Читаем Американский роман середины 80-х: «пассивные пророчества»? полностью

Поэтому, размышляя о позиции Толстого, я со всей ясностью отдаю себе отчет в его принадлежности к иной культуре. В истории американской литературы было десятилетие — тридцатые годы — когда политика в искусстве, иными словами причастность, казалось, занимала умы всех. У нас в Америке этот период воспринимается как время попусту растраченной творческой энергии, одураченной интеллигенции и плохих пролетарских романов. Мы страдаем от того, что стали идеологичны. Сегодня американские романисты неколебимы в своем решении представлять себя частными гражданами, этакими независимыми предпринимателями. У нас, безусловно, отсутствует традиция служения своей стране на поприще политики или дипломатии, которой следуют наши собратья по перу в Европе и Латинской Америке. (Иногда наши литературные предшественники напоминают скорее таможенных инспекторов). Общественную значимость нашего творчества мы воспринимаем как досадную случайность. Наша позиция хорошо сформулирована натурализованным американским поэтом У. X. Оденом, утверждавшим, что политические убеждения для писателя опаснее, чем алчность. Нас очень тревожит, что если мы руководствуемся некой заданной идеей, если у нас есть намерение проиллюстрировать определенные истины, то наше произведение получится компромиссным, не относящимся к области искусства, а лишь к области полемики. Мы же желаем, чтобы наши романы были чисто художественной литературой, и в «Войне и мире» нас не устраивает именно то, что Толстой учит нас истории. Мы говорим: да, он всегда был моралистом, а не только после пятидесяти.

Как ни странно, подобная эстетическая добродетельность приводит к тому, что представления американских писателей о самих себе отвечают сути самой американской жизни. Ведь мысль о том, что мы — независимые хозяева своей судьбы, есть национальное наследие. Ирвинг Хау, да и многие другие отмечали, что рабочие в Штатах, в отличие от своих европейских коллег, не осознают себя как класс.
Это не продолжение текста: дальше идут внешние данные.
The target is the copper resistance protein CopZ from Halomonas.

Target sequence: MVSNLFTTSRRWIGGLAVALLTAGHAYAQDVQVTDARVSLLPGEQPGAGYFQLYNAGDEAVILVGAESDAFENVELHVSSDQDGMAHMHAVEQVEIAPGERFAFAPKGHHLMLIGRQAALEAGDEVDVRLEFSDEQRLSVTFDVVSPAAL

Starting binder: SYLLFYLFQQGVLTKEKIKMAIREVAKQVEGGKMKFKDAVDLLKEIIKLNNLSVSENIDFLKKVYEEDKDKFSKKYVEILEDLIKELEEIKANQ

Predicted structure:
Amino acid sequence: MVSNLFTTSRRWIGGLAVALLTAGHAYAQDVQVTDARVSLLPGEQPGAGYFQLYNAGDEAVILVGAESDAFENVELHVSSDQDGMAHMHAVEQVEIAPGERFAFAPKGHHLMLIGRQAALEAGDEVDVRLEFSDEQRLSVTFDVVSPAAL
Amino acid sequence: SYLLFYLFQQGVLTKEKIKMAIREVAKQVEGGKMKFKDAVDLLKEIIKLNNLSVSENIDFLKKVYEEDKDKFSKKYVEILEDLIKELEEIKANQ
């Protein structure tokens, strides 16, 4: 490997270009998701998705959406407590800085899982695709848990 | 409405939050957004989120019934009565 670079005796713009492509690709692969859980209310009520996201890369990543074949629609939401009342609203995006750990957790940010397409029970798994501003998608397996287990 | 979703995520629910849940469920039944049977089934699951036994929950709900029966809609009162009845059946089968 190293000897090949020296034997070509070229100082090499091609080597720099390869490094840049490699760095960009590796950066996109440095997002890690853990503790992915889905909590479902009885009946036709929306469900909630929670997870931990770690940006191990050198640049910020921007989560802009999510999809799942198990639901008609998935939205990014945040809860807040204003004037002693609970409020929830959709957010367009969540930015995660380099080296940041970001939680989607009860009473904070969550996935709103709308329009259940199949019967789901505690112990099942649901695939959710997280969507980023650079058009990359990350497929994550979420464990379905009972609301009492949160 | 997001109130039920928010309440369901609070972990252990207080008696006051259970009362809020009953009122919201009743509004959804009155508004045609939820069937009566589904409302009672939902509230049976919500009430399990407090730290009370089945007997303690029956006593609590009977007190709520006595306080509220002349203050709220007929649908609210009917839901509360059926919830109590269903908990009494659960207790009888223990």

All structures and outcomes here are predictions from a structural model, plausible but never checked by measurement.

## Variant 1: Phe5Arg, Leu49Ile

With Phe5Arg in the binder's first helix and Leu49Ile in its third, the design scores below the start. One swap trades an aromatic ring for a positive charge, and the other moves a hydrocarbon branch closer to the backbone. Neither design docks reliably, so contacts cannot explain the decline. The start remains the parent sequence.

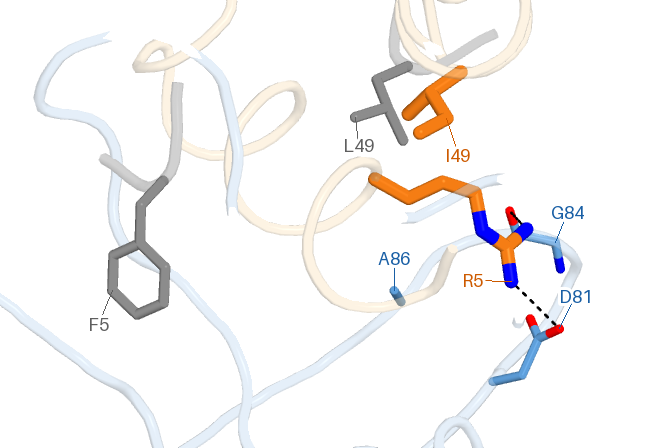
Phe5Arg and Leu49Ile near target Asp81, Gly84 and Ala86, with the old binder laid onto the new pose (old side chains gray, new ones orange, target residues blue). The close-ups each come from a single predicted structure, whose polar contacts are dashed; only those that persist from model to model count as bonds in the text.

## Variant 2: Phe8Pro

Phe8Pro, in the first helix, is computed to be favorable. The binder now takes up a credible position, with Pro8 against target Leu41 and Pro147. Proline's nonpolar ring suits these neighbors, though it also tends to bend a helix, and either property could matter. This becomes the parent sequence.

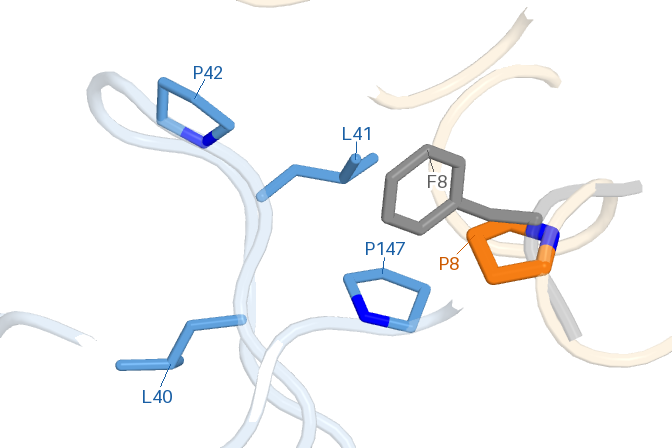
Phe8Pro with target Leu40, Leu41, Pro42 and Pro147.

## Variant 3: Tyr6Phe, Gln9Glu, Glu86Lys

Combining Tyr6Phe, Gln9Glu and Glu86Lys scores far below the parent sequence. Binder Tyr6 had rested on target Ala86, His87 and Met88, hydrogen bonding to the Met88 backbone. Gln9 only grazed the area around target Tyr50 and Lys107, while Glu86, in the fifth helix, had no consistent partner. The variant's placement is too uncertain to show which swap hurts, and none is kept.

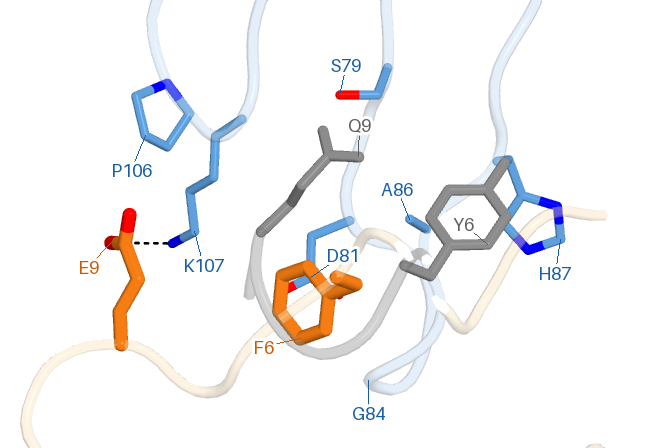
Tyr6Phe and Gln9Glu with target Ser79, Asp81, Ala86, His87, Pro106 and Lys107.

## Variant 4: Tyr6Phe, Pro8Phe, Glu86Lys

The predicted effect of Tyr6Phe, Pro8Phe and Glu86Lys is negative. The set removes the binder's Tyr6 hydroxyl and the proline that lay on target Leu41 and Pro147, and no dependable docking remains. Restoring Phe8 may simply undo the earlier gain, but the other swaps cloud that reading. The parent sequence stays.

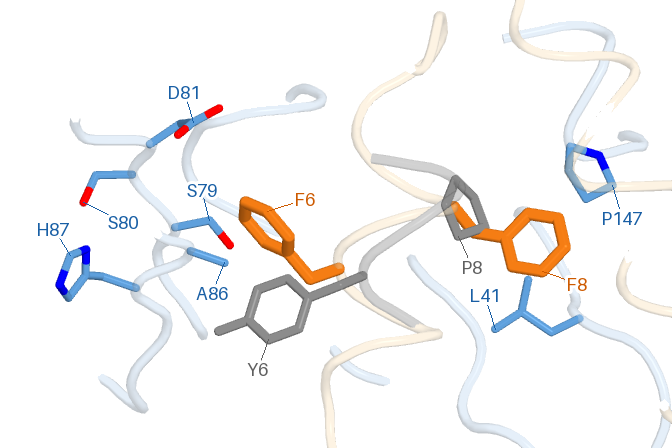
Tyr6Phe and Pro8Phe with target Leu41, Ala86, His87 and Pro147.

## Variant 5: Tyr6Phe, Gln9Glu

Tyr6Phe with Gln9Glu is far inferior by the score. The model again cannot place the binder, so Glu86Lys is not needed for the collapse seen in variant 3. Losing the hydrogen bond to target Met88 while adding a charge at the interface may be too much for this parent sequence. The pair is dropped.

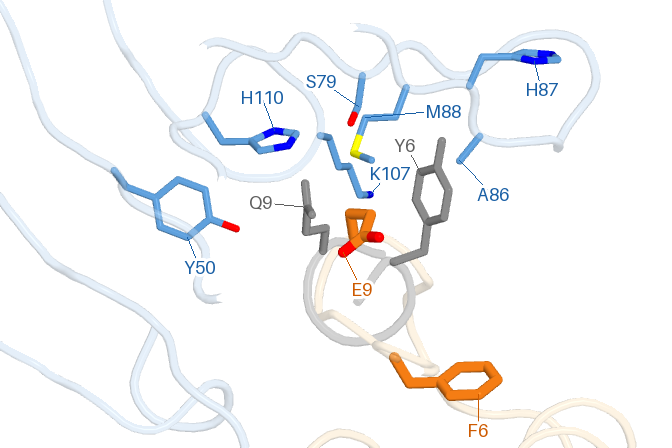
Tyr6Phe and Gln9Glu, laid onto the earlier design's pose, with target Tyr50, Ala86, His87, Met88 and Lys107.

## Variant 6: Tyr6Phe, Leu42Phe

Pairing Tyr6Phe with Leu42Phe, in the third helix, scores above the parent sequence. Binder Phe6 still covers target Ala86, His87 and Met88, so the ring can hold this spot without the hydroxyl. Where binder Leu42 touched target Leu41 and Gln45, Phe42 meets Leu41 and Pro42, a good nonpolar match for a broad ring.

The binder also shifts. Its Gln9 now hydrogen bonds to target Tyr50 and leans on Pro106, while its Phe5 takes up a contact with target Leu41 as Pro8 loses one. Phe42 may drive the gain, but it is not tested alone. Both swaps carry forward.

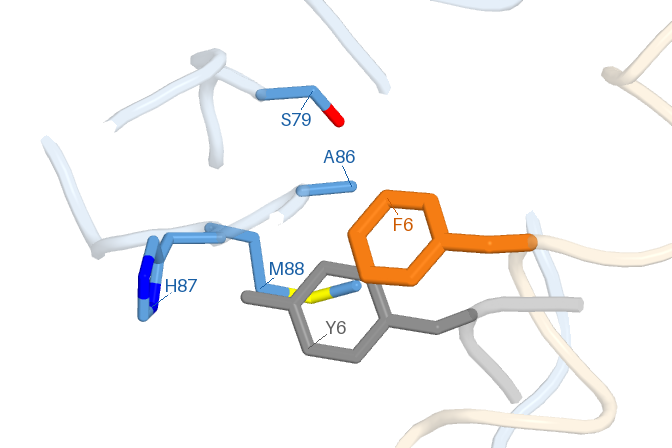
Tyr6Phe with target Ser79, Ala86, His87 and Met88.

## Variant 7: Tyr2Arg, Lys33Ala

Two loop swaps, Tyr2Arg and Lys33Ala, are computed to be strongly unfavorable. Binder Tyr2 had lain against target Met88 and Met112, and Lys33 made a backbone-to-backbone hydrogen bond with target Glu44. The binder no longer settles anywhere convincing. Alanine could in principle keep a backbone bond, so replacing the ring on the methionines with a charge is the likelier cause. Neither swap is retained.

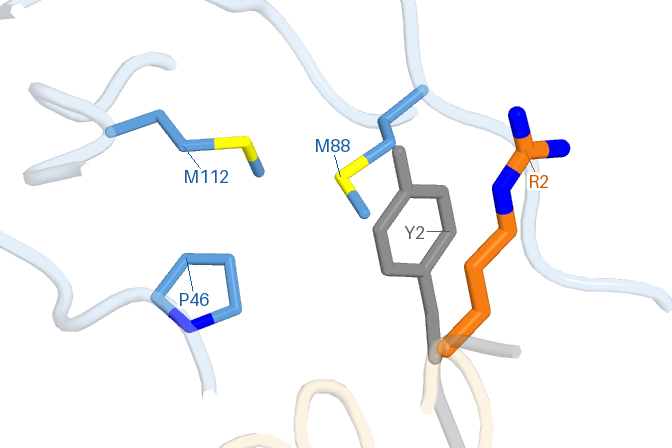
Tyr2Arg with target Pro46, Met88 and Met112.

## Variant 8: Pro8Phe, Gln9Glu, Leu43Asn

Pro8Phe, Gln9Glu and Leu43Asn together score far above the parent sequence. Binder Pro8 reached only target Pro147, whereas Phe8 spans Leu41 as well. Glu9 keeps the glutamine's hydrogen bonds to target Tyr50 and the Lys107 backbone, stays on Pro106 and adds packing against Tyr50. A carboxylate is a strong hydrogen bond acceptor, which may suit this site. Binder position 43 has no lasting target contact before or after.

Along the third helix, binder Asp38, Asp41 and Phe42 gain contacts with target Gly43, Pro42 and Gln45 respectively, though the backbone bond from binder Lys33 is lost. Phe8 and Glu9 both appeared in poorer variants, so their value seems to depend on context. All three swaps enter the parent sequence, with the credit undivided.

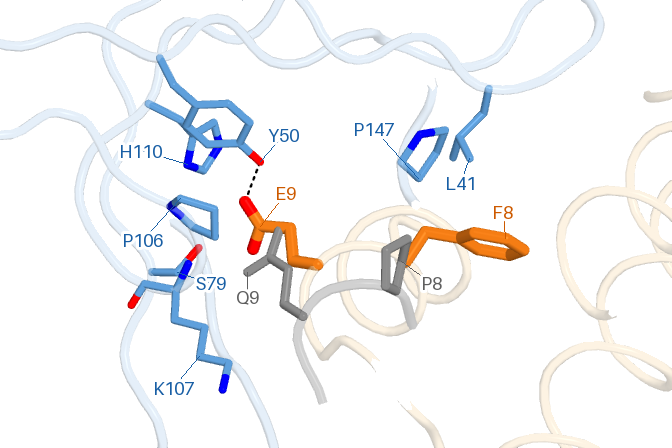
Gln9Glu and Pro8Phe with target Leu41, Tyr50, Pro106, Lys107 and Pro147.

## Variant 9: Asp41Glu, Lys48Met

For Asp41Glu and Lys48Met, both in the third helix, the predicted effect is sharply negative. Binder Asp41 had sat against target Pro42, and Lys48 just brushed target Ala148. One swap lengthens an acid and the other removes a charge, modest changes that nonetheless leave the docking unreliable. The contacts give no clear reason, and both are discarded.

Они пытаются отождествлять себя не с трудом как таковым, а с тем, что получают в результате труда, с той собственностью, которую накапливают. Они могут также отождествлять себя с определенной этнической группой или с группой людей, вовлеченных в совместную общественную деятельность, но всегда это признак, выделяющий их из более крупного сообщества. Для независимого хозяина своей судьбы существует лишь движение вверх, по крайней мере от поколения к поколению. Перед ним расстилается дорога, и он волен отчаливать, если дела его не складываются, и двигаться дальше. Все это, включая представления писателя о том, что он может позволить себе в искусстве, а что нет, и составляет суть мифа об индивидуализме, которым мы руководствуемся.

По тому, как мы понимаем наши проблемы и разрешаем или не разрешаем их, судят о нашей непоследовательности и неидеологпчности. Мы по своей природе хронически подозрительно относимся к любым последовательным решениям, мы прагматики и любим «чинить» Конституцию.

Писатели не в меньшей степени, чем «синие воротнички», разделяют национальную неприязнь к интеллекту, к его пафосу, и голоса, звучащие в наших книгах, несколько ироничнее и значительно скромнее, чем толстовский «бас профундо». Взгляду с высот Олимпа мы предпочитаем полномочия заурядного свидетеля, подтверждающего только то, что видел и слышал сам. Момент, когда позиции подобной литературной добродетельности утвердились, пожалуй, настал лишь в 1940 году по выходе в свет романа Хемингуэя «По ком звонит колокол». Этому событию предшествовало десятилетие бурных дебатов, находивших отражение и в самих произведениях писателей, и на страницах журналов, и на конференциях. Литературная общественность боролась с проявлениями Великой депрессии в Штатах и с установлением тоталитарных режимов в Европе. Практически любое серьезное произведение этого периода было наполнено ожиданием социального кризиса. От писателей требовалось прислушаться к голосу совести, определить свою позицию. И зачастую оказывалось, что благородные поступки совершались совсем не теми, от кого их ожидали; идеалы подменялись соображениями практицизма, никуда не годные писатели создавали стоящие книги, а хорошие — писали ничтожные вещи. Но все они без исключения находились в тесном взаимодействии с происходящим в мире.